TikTok lost a battle in Washington and its ban in the United States seems inevitable, although the government will have to show tact before taking the hugely popular platform away from 150 million Americans.
Shou Zi Chew, the chief executive of TikTok, a short-video app subsidiary of Chinese company ByteDance, faced a barrage of attacks from a powerful US congressional committee on Thursday without really getting a chance to respond.
Lawmakers, both Republican and Democrat, accuse TikTok of being a tool for Beijing to spy on and manipulate Americans.
The hearing in the Committee on Energy and Commerce of the House of Representatives ended in “disaster” for TikTok, said Dan Yves of Webdush Securities, who expects an increase of “calls from lawmakers and the White House to ban TikTok in the US if it is not spun off from ByteDance.”
“TikTok will probably be banned by the end of the year” in the United States unless ByteDance finds a US buyer in “three to six months”, he estimated.
Karine Jean-Pierre, a White House spokeswoman, spoke Thursday night of the “ongoing negotiations with ByteDance” and specified that the government of Joe Biden “strongly supports” the RESTRICT Act, one of the bills that aim to ban TikTok.
The bill, debated by senators this month, gives the Commerce Department new powers to ban technologies that threaten national security.
On Friday morning, the conservative New York Post put the issue on the front page, headlining “The balance of TikTok” with the photo of the parents of a dead teenager, present at the hearing on Thursday.
These parents recently sued TikTok, accusing it of sending their son unsolicited suicide videos.
“Your company destroyed their livessaid Congressman Gus Bilirakis, pointing to the family.
Confidentiality of user data, content moderation led by the Chinese Communist Party (CCP), misinformation, addictions, dangerous challenges, risks to mental and physical health of children and adolescents: the list of complaints from lawmakers about TikTok is long.
The platform tried to anticipate it with a campaign, before the hearing, highlighting its popularity in the United States, a “miscalculation” that “reinforced the argument” of congressmen, according to Insider Intelligence analyst Jasmine Enberg.
The 150 million TikTok users in the United States “they are Americans about whom the CCP can collect sensitive information to ultimately control what they see, hear, and believe”said Cathy McMorris Rodgers, the chair of the committee.
TikTok has also called on influencers to defend the service that made them famous.

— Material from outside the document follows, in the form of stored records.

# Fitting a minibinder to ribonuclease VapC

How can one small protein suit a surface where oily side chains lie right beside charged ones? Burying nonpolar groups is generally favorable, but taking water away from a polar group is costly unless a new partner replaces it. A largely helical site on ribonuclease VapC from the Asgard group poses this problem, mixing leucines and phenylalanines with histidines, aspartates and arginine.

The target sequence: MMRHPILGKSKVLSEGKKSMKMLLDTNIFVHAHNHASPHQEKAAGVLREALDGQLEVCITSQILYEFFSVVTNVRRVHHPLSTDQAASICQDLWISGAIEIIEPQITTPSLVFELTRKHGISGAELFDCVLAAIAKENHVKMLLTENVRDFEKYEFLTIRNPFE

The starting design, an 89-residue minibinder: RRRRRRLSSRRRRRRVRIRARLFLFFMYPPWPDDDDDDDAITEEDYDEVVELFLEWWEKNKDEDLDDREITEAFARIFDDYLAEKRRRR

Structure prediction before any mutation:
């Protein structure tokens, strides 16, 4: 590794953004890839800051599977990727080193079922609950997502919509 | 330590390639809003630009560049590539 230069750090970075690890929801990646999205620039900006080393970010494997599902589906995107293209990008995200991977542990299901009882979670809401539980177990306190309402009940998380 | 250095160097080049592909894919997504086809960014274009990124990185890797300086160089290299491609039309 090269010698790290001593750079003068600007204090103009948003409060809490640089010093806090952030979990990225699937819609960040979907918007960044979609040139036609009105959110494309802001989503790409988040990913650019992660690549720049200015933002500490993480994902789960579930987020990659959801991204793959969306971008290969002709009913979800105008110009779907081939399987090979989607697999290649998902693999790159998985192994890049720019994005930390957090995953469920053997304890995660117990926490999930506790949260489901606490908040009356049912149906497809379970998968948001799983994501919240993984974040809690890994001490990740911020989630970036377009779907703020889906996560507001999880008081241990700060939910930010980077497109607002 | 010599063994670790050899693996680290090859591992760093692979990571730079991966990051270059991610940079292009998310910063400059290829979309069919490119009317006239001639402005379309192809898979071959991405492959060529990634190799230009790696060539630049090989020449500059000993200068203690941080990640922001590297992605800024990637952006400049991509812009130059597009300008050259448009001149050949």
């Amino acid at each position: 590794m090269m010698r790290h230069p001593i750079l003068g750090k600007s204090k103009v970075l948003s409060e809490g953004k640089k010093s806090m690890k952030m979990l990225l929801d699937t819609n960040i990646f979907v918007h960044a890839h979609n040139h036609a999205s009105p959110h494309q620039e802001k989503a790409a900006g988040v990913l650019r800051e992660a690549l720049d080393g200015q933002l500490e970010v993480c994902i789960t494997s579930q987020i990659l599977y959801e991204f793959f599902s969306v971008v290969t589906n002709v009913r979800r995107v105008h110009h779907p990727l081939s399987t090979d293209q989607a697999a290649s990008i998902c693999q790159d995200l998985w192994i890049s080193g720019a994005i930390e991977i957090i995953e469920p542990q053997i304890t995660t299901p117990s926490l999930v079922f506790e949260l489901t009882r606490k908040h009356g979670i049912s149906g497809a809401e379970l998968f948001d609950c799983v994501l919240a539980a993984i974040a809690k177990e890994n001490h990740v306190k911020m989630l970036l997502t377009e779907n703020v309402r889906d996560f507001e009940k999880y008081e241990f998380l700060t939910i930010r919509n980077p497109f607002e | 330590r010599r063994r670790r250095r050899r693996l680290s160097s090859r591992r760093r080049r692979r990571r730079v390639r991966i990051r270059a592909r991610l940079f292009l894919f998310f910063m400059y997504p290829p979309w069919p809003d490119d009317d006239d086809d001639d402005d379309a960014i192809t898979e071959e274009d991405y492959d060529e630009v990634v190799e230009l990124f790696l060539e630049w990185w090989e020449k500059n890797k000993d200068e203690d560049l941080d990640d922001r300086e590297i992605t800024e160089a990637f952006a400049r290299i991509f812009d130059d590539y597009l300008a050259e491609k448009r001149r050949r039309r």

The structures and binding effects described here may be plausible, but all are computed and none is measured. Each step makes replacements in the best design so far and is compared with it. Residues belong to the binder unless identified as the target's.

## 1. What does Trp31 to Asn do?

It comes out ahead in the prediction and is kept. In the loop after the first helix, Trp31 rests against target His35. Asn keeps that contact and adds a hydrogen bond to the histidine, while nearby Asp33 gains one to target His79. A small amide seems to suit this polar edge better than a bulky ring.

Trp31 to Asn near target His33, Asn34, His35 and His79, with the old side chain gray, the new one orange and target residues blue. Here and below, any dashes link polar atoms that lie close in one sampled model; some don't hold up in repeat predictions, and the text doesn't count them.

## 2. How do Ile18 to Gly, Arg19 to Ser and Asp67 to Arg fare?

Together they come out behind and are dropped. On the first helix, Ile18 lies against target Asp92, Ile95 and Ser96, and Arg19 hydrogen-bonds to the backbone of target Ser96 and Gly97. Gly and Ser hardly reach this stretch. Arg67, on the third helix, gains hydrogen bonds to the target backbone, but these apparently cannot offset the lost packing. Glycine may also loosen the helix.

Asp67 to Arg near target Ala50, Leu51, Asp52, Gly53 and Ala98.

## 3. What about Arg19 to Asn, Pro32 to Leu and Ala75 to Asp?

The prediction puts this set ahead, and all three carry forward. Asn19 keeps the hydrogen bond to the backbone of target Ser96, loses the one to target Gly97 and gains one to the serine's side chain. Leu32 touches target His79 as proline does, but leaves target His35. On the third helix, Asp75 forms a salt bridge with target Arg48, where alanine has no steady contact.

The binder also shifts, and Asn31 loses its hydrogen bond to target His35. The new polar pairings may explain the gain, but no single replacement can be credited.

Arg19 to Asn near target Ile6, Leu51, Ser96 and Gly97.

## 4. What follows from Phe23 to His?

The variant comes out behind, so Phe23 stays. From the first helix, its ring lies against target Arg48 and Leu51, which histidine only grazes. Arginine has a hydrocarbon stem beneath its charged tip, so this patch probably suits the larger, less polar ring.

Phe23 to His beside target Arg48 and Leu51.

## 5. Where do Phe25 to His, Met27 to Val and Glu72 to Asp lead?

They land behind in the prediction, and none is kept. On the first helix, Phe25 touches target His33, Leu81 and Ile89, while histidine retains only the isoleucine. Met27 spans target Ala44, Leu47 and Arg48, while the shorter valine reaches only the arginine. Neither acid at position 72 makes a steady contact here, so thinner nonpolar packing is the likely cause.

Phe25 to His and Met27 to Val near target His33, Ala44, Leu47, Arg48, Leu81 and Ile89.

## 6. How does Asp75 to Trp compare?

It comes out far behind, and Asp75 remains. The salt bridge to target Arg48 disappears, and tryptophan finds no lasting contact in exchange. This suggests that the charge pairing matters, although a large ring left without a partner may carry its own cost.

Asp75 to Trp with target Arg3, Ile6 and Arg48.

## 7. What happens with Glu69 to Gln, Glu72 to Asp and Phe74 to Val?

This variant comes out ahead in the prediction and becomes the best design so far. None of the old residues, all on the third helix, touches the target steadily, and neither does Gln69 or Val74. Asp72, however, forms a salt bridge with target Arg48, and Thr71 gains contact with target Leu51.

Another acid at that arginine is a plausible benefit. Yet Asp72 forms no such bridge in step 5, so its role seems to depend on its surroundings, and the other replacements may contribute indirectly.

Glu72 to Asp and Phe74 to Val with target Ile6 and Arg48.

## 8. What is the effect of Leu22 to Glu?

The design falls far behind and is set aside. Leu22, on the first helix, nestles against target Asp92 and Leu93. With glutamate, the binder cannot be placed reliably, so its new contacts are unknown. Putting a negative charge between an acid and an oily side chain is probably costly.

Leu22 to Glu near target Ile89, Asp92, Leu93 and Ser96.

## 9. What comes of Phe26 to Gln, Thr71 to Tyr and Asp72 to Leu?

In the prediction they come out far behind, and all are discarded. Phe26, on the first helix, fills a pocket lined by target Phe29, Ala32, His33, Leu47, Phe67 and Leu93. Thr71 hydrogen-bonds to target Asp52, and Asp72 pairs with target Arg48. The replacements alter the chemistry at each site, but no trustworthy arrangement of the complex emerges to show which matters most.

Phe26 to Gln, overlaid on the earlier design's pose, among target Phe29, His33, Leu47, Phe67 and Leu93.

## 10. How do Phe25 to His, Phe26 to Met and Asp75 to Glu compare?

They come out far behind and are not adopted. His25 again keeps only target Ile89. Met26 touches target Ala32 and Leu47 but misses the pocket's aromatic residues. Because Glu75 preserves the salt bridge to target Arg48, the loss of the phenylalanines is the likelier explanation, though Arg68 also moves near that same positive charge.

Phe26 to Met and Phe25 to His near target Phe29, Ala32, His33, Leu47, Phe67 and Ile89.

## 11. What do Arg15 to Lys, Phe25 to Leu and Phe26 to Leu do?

But “Highlighting TikTok’s economic impact is also a tricky strategy, given that its growth has come in part at the expense of US companies like Meta. Instagram and YouTube would be the first beneficiaries” of a ban in the United States.
The United States has already tried to Americanize or ban TikTok: former President Donald Trump (2017-2021), exasperated in particular by user content ridiculing him, sought to do so in the name of national security, to no avail.
The current strong tensions with China this time unite Republicans and Democrats. But freedom NGOs, some lawmakers and many experts argue that TikTok poses essentially the same problems as Facebook, Twitter and other social networks.
“From a security standpoint, we could certainly find a solution that minimizes the perceived risks.Michael Daniel, director of the Cyber Threat Alliance, a cybersecurity NGO, told AFP.
“But would that be satisfactory for politicians? that’s another question”, he added.
A ban would mean that “The United States, a democracy, is taking measures that restrict the ability of young voters (TikTok users) to express themselves and earn a living.said Sarah Kreps, a law professor and director of the Tech Policy Institute at Cornell University.
“Given the costs of such a decision and its limited benefits, lawmakers must first consider effective data protection laws and risk control strategies, such as ‘Project Texas’”, TikTok’s proposed compromise to protect US data.
“We are committed to providing a safe and inclusive platformVanessa Pappas, TikTok’s chief operating officer, tweeted Thursday. “It’s a shame that today’s conversation seems to emanate from xenophobia”.